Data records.
◆ ◆ ◆ ◆

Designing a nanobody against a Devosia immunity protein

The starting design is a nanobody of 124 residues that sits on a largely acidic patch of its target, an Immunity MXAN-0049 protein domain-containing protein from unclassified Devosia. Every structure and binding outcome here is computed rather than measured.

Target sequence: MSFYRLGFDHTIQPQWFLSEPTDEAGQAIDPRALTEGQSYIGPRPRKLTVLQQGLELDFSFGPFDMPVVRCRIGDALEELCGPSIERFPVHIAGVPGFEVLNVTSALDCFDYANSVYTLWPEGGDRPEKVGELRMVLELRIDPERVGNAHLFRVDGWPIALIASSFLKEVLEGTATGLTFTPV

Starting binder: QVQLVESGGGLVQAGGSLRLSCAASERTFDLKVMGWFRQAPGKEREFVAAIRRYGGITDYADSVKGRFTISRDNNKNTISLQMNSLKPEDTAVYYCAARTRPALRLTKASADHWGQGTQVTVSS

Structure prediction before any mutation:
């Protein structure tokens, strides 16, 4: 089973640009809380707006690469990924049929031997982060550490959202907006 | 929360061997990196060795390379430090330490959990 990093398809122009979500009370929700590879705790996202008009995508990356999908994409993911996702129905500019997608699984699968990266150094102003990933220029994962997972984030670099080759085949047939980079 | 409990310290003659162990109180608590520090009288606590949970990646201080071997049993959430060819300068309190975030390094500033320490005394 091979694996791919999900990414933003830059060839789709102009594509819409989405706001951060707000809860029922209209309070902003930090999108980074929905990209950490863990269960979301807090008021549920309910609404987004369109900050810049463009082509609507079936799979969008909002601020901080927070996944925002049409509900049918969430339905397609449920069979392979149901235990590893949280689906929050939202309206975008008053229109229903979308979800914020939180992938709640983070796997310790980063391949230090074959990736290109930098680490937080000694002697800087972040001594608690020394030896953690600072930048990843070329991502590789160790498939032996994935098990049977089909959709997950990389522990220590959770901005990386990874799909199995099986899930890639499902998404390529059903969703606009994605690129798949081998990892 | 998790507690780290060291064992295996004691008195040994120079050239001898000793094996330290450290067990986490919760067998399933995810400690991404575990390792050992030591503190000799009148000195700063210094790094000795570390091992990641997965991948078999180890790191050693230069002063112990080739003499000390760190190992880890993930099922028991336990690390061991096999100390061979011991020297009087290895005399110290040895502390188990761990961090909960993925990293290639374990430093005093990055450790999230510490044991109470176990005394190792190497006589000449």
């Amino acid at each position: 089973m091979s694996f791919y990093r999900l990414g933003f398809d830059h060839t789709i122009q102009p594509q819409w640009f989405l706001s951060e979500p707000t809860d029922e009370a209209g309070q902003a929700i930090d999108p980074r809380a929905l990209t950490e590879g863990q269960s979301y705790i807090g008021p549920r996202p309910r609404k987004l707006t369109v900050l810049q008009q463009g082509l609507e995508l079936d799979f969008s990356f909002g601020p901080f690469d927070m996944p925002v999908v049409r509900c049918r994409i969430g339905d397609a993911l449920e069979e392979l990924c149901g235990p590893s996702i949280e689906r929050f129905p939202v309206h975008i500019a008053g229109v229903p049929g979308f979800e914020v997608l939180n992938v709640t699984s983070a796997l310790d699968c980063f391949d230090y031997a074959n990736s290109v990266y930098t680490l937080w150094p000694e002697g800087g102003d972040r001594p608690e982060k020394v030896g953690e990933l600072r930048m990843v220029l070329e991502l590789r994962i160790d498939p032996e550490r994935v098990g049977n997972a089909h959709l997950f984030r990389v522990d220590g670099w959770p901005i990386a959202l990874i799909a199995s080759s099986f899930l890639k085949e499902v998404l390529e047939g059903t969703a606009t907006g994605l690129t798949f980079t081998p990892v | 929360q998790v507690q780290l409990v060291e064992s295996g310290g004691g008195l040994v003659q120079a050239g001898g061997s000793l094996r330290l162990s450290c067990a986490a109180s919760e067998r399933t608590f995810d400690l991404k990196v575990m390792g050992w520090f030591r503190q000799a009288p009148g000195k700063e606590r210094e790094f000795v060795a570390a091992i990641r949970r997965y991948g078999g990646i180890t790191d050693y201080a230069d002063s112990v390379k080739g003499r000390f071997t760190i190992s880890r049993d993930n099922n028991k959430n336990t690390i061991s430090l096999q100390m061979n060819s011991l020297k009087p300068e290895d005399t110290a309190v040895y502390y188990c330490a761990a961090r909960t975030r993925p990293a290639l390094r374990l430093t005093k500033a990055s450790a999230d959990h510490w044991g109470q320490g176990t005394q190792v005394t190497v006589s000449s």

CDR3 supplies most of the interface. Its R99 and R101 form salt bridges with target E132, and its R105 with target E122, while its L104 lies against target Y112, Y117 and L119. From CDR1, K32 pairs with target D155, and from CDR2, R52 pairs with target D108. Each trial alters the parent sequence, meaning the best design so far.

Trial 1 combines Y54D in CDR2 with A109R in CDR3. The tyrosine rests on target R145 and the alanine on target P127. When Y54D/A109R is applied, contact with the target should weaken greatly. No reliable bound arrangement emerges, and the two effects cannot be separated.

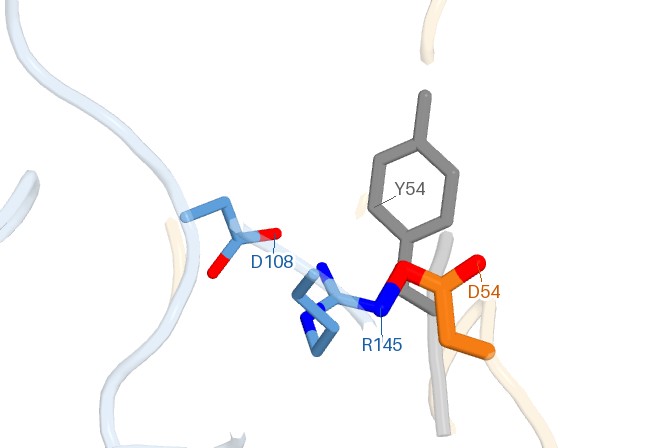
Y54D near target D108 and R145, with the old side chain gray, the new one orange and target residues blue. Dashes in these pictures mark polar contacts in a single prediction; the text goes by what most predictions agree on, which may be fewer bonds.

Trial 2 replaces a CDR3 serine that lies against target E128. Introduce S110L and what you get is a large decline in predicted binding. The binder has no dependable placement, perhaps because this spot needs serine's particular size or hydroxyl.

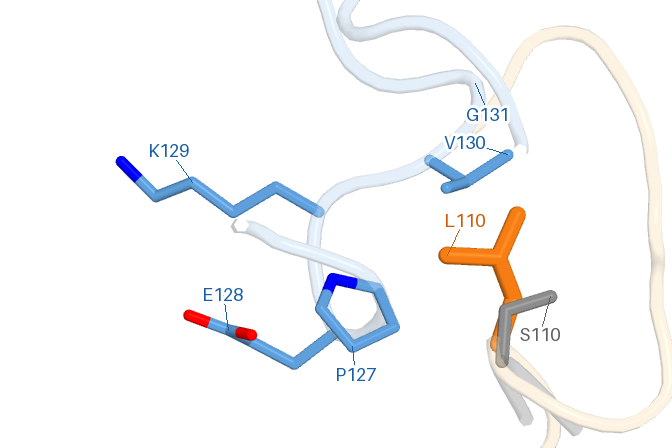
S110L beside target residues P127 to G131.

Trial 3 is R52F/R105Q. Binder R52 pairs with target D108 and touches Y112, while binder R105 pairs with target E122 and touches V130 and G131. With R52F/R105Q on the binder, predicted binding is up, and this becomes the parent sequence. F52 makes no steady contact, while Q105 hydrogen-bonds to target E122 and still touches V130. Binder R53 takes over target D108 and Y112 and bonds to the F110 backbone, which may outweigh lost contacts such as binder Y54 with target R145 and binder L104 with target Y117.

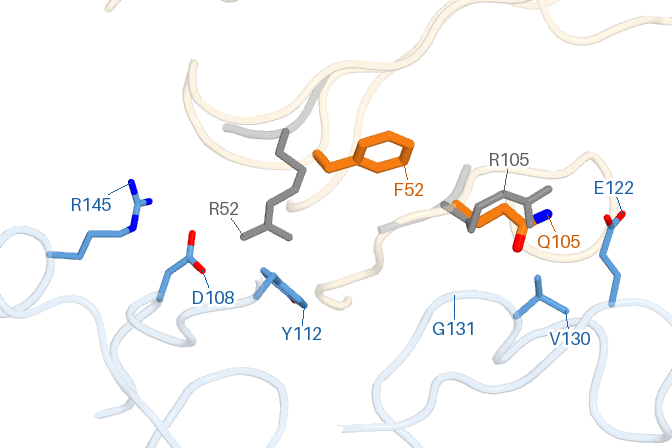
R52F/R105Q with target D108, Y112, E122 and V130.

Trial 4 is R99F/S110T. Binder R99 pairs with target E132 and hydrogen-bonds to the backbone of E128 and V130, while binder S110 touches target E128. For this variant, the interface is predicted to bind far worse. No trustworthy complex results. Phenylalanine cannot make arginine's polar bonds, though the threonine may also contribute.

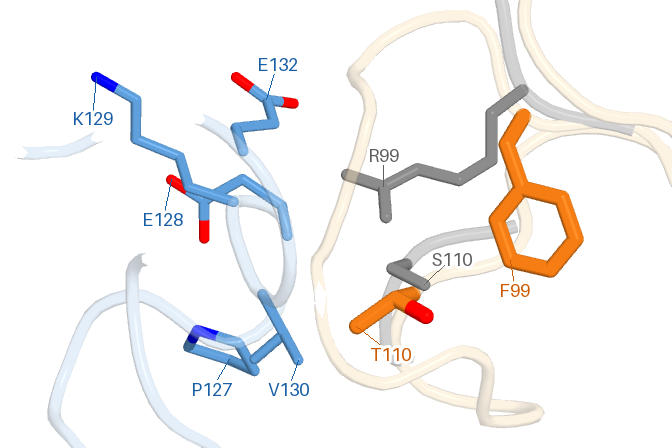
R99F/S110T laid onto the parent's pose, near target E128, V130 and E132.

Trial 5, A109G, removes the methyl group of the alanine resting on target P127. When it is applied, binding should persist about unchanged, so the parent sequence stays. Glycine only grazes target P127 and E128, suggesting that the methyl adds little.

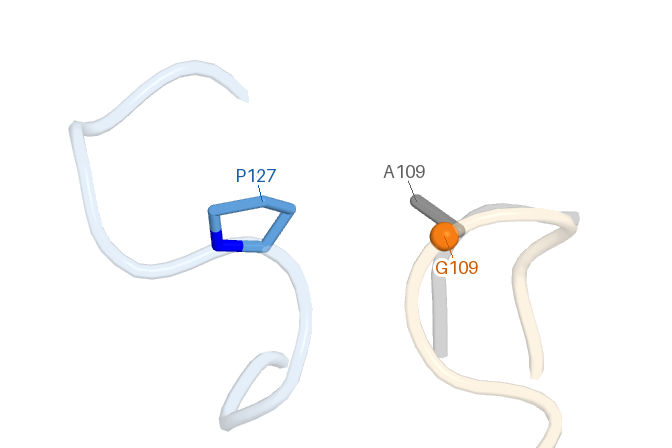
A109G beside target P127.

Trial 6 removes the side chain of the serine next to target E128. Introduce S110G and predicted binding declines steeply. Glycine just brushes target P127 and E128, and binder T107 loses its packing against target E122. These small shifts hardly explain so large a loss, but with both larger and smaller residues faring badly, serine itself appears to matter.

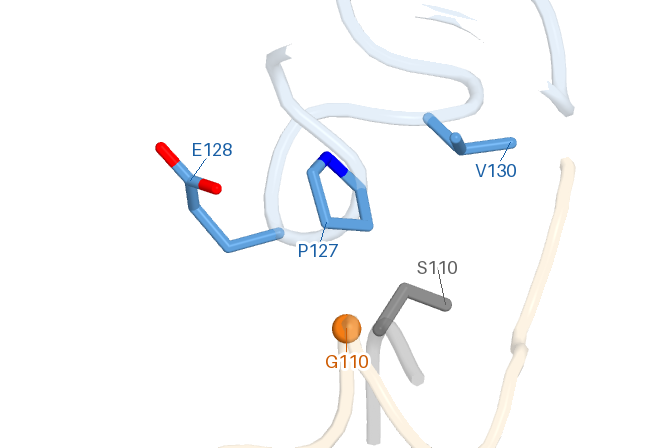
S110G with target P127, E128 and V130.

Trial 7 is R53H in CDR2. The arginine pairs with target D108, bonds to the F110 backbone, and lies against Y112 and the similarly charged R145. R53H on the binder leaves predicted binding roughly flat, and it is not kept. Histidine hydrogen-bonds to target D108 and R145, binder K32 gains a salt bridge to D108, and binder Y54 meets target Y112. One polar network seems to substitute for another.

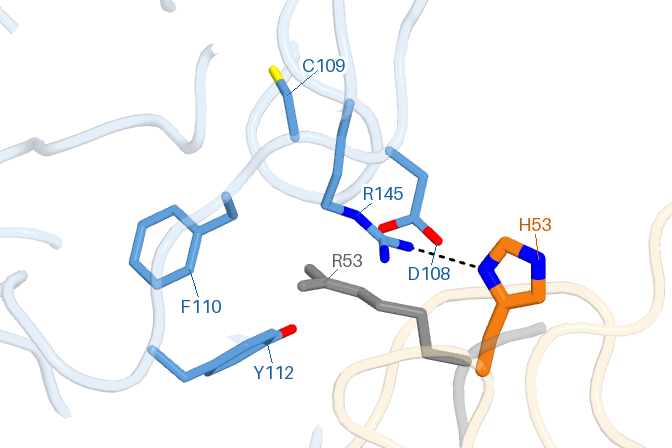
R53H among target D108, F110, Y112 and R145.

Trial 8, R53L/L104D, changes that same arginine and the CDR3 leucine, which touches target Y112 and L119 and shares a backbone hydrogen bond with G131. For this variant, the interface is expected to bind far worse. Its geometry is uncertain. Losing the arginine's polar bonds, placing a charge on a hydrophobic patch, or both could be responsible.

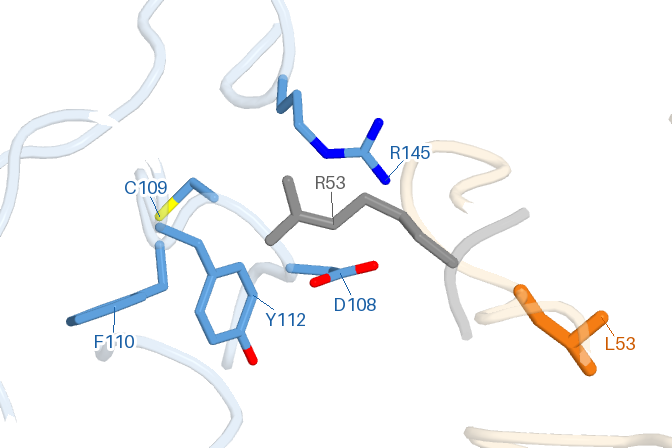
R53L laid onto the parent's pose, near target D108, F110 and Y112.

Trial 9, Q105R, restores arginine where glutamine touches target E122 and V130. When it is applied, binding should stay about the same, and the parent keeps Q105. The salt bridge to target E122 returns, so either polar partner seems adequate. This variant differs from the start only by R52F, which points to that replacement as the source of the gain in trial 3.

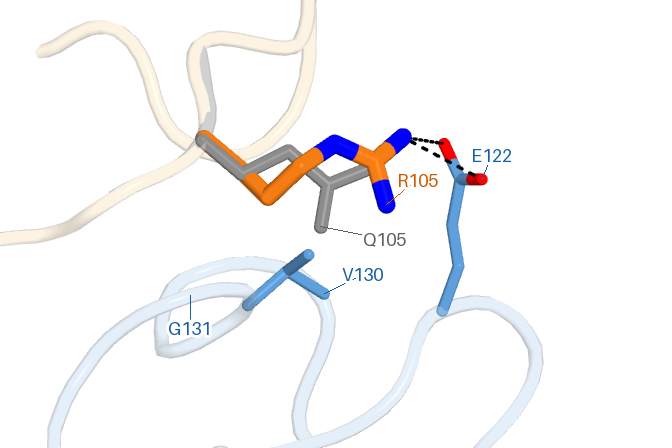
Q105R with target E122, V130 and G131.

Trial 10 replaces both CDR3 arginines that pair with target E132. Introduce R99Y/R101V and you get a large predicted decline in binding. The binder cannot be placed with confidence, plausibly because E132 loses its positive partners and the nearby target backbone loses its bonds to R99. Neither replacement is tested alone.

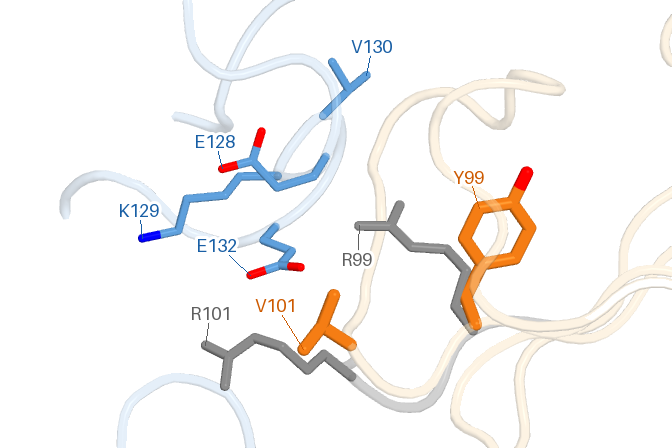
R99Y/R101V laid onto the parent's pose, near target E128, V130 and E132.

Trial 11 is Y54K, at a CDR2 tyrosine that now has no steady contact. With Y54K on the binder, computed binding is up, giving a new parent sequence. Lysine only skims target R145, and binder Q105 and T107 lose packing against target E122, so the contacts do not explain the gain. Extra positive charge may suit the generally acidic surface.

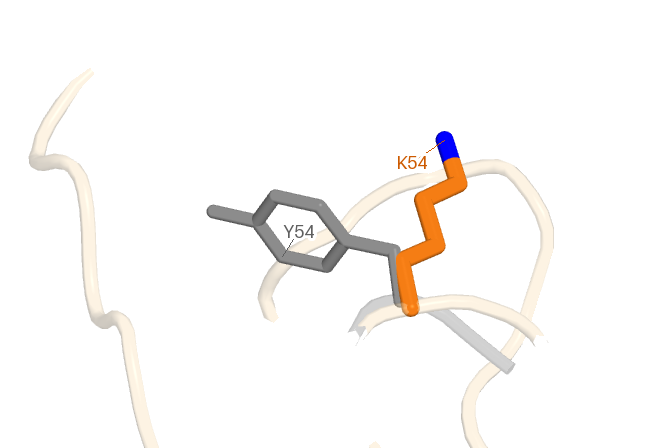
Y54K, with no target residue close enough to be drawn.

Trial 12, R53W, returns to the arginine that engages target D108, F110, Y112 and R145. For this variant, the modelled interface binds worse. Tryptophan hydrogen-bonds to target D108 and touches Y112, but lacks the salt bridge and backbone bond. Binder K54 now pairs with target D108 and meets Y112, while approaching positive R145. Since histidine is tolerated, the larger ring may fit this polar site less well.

◆ ◆ ◆ ◆

About this exercise.
Repeat only the lines from the line with "Trial 10 replaces" to the end of the entries, including both the first and the last line, and drop every picture.

Written answer.
Trial 10 replaces both CDR3 arginines that pair with target E132. Introduce R99Y/R101V and you get a large predicted decline in binding. The binder cannot be placed with confidence, plausibly because E132 loses its positive partners and the nearby target backbone loses its bonds to R99. Neither replacement is tested alone.

R99Y/R101V laid onto the parent's pose, near target E128, V130 and E132.

Trial 11 is Y54K, at a CDR2 tyrosine that now has no steady contact. With Y54K on the binder, computed binding is up, giving a new parent sequence. Lysine only skims target R145, and binder Q105 and T107 lose packing against target E122, so the contacts do not explain the gain. Extra positive charge may suit the generally acidic surface.

Y54K, with no target residue close enough to be drawn.

Trial 12, R53W, returns to the arginine that engages target D108, F110, Y112 and R145. For this variant, the modelled interface binds worse. Tryptophan hydrogen-bonds to target D108 and touches Y112, but lacks the salt bridge and backbone bond. Binder K54 now pairs with target D108 and meets Y112, while approaching positive R145. Since histidine is tolerated, the larger ring may fit this polar site less well.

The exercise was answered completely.